* Assigned task
Scan the material for the word "factor", and copy each line where it shows up.

+===+

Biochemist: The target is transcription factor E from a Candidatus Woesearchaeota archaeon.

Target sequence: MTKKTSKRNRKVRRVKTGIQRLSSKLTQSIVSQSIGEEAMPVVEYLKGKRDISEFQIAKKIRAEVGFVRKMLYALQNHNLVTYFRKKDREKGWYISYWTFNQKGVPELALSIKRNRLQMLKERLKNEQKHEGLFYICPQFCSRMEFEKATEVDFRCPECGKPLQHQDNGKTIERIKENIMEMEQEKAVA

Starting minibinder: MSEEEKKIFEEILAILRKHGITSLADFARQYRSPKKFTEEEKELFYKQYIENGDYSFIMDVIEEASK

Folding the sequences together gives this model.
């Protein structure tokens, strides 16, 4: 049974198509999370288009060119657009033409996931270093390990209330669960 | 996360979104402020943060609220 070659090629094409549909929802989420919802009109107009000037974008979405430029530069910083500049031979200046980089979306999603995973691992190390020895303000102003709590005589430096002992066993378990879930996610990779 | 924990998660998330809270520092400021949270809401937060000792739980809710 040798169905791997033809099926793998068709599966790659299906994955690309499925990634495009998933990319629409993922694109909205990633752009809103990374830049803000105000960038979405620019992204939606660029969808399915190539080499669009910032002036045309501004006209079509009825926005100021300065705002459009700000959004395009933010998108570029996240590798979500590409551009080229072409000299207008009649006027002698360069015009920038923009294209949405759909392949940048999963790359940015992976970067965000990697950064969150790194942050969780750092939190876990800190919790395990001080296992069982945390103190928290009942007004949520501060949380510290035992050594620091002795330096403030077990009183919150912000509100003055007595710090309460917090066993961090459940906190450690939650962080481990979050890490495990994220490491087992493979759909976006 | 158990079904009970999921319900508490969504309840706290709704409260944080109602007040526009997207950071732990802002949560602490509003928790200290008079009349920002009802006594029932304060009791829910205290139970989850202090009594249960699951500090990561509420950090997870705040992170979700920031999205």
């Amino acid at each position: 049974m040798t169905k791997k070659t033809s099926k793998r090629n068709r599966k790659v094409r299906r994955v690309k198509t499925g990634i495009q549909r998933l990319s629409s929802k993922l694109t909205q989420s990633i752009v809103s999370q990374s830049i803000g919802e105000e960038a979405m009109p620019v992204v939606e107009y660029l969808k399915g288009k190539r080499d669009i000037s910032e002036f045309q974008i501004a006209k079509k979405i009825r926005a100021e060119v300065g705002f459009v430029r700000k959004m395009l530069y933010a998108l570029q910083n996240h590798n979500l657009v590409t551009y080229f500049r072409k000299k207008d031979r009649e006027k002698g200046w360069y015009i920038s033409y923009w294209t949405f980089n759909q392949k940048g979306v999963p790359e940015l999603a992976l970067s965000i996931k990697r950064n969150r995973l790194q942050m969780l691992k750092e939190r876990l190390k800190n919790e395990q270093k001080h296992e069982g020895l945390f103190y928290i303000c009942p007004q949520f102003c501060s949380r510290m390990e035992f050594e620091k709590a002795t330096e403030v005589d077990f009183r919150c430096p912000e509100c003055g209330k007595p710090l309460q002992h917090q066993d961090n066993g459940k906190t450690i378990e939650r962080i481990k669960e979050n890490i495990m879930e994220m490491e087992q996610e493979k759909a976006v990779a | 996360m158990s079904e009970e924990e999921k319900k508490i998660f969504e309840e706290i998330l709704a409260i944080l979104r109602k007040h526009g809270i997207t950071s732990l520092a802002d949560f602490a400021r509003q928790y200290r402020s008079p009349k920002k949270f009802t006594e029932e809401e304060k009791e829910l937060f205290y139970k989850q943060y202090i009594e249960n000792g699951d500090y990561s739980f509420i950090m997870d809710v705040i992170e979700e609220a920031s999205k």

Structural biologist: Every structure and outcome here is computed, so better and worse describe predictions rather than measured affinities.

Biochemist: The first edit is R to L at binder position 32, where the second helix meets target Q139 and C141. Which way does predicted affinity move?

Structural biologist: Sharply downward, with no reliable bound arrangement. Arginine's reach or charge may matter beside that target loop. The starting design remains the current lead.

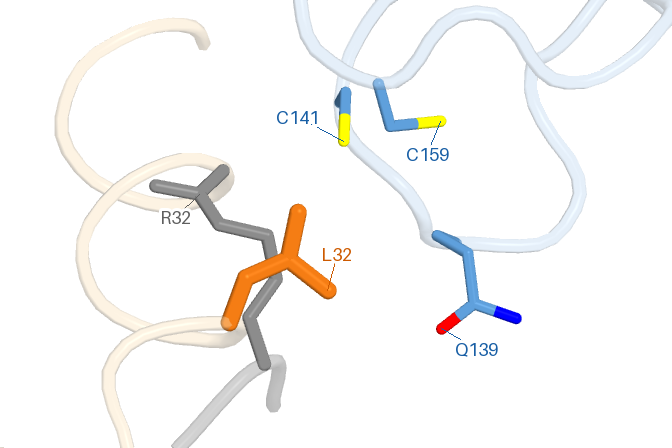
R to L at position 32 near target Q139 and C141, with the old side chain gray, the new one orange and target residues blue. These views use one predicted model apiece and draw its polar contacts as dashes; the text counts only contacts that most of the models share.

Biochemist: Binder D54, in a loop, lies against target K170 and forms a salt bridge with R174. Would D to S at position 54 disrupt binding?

+===+

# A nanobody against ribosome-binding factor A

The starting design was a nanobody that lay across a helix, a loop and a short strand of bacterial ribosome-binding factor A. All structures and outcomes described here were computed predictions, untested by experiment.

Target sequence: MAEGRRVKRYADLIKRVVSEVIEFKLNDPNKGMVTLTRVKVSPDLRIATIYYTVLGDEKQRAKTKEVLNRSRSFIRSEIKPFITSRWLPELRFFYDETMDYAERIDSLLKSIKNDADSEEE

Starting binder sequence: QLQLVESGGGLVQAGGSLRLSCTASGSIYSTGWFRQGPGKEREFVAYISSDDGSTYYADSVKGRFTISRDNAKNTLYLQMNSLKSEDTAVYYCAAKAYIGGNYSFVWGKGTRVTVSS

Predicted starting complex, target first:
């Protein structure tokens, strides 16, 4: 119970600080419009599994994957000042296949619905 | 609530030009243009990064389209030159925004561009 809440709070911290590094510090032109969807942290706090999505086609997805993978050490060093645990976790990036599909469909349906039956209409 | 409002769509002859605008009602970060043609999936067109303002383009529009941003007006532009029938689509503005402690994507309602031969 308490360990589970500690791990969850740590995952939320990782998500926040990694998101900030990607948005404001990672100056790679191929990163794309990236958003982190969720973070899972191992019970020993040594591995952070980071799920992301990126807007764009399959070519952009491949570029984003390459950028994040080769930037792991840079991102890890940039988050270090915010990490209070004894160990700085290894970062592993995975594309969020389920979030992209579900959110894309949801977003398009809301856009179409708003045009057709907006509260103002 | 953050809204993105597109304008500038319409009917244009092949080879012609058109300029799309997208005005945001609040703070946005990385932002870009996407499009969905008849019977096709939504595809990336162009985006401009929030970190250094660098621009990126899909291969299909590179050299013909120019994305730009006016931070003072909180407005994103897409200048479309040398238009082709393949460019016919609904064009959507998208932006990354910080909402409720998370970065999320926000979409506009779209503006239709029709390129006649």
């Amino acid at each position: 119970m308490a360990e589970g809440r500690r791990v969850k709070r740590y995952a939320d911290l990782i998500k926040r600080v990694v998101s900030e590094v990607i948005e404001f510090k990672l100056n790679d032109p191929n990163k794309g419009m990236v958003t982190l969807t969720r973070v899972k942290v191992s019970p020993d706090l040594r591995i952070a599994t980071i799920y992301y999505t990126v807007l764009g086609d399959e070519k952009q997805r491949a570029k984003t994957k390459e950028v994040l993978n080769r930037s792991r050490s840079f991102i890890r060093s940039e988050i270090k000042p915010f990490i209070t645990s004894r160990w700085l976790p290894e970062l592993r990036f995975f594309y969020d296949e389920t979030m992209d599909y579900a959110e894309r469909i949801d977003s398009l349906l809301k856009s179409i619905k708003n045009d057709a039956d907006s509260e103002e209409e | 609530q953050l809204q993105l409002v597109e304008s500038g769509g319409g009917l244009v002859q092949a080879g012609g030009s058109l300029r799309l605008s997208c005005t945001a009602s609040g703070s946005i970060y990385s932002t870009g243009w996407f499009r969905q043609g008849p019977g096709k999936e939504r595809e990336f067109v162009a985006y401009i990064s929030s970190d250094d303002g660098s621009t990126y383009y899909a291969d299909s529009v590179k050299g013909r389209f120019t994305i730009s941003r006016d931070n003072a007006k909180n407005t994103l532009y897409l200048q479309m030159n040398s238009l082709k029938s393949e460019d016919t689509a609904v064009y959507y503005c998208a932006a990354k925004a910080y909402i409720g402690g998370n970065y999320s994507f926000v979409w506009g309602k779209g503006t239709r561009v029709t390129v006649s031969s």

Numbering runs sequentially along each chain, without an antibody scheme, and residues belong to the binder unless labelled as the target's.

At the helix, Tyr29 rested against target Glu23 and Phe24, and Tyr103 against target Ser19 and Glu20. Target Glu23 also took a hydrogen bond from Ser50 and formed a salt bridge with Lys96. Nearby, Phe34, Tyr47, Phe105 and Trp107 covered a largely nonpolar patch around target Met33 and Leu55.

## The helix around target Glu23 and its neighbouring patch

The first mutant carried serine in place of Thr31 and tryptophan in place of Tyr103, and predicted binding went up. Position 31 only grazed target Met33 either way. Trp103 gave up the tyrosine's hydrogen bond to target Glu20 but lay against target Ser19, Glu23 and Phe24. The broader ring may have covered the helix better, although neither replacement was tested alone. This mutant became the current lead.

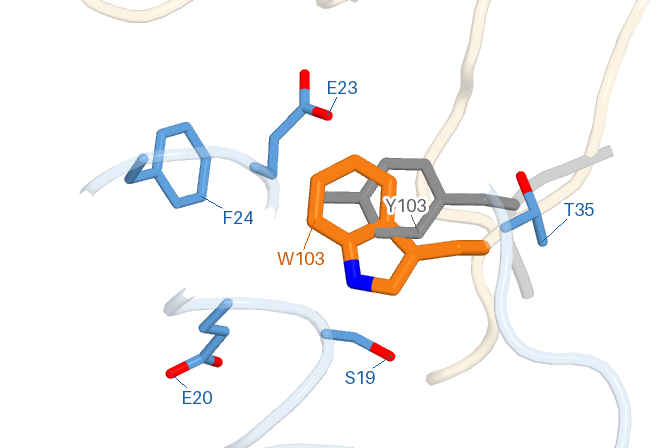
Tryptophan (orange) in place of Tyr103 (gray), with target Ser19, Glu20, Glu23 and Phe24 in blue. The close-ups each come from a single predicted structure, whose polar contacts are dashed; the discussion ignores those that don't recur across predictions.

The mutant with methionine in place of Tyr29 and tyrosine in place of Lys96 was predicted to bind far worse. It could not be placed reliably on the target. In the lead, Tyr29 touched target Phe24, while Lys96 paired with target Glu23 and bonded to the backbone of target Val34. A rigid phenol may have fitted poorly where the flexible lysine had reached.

+===+

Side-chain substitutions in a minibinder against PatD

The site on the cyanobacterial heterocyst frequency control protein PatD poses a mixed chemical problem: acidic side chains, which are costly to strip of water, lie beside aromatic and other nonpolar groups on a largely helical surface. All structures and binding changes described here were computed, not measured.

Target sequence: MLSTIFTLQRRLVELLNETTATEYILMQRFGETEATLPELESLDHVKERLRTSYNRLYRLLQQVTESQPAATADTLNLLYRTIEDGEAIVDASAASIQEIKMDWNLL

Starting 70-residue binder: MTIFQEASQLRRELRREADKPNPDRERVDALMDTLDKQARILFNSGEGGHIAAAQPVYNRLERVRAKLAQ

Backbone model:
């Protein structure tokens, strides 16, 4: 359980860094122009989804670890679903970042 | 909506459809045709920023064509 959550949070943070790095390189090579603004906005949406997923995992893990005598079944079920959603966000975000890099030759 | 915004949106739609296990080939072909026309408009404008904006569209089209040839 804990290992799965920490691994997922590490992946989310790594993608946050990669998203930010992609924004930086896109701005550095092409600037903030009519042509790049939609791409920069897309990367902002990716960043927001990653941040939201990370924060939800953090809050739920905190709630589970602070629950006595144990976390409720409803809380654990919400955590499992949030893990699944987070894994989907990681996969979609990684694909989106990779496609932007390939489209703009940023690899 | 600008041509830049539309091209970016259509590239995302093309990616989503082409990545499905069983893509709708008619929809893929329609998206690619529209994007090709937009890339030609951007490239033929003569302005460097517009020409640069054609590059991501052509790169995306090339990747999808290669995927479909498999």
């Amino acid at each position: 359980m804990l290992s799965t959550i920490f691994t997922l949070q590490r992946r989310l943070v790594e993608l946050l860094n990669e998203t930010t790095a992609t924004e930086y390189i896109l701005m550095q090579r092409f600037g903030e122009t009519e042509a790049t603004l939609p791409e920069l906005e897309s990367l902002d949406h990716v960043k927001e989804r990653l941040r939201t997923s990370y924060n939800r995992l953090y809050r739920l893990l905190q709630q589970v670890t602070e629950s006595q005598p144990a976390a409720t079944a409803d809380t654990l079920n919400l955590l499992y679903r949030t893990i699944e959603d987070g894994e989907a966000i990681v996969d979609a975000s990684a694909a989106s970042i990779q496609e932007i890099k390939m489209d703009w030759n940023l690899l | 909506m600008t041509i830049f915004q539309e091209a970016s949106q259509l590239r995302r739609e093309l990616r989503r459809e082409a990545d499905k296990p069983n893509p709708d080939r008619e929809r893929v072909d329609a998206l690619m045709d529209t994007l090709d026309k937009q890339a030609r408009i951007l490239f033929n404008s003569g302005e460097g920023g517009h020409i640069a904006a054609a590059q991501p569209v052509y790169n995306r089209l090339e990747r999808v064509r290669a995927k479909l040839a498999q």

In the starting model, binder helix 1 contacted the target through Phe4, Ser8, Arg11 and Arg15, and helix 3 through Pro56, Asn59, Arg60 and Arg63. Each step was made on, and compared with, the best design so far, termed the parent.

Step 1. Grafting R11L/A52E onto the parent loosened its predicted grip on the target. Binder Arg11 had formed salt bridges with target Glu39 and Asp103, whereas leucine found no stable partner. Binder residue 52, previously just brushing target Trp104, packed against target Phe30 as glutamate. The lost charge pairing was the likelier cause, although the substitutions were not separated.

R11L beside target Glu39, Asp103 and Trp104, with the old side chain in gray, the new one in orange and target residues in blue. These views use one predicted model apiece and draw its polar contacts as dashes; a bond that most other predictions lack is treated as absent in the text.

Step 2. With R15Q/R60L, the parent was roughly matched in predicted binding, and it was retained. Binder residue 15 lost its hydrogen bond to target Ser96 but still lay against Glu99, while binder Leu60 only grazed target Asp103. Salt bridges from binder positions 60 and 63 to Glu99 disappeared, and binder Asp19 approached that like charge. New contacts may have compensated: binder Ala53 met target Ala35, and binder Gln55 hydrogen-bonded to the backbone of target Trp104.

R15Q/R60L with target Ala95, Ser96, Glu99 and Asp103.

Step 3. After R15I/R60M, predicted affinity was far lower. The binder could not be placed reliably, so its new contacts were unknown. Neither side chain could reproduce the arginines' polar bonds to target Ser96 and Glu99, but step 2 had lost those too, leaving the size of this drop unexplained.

+===+

* Expected output
Biochemist: The target is transcription factor E from a Candidatus Woesearchaeota archaeon.
# A nanobody against ribosome-binding factor A
The starting design was a nanobody that lay across a helix, a loop and a short strand of bacterial ribosome-binding factor A. All structures and outcomes described here were computed predictions, untested by experiment.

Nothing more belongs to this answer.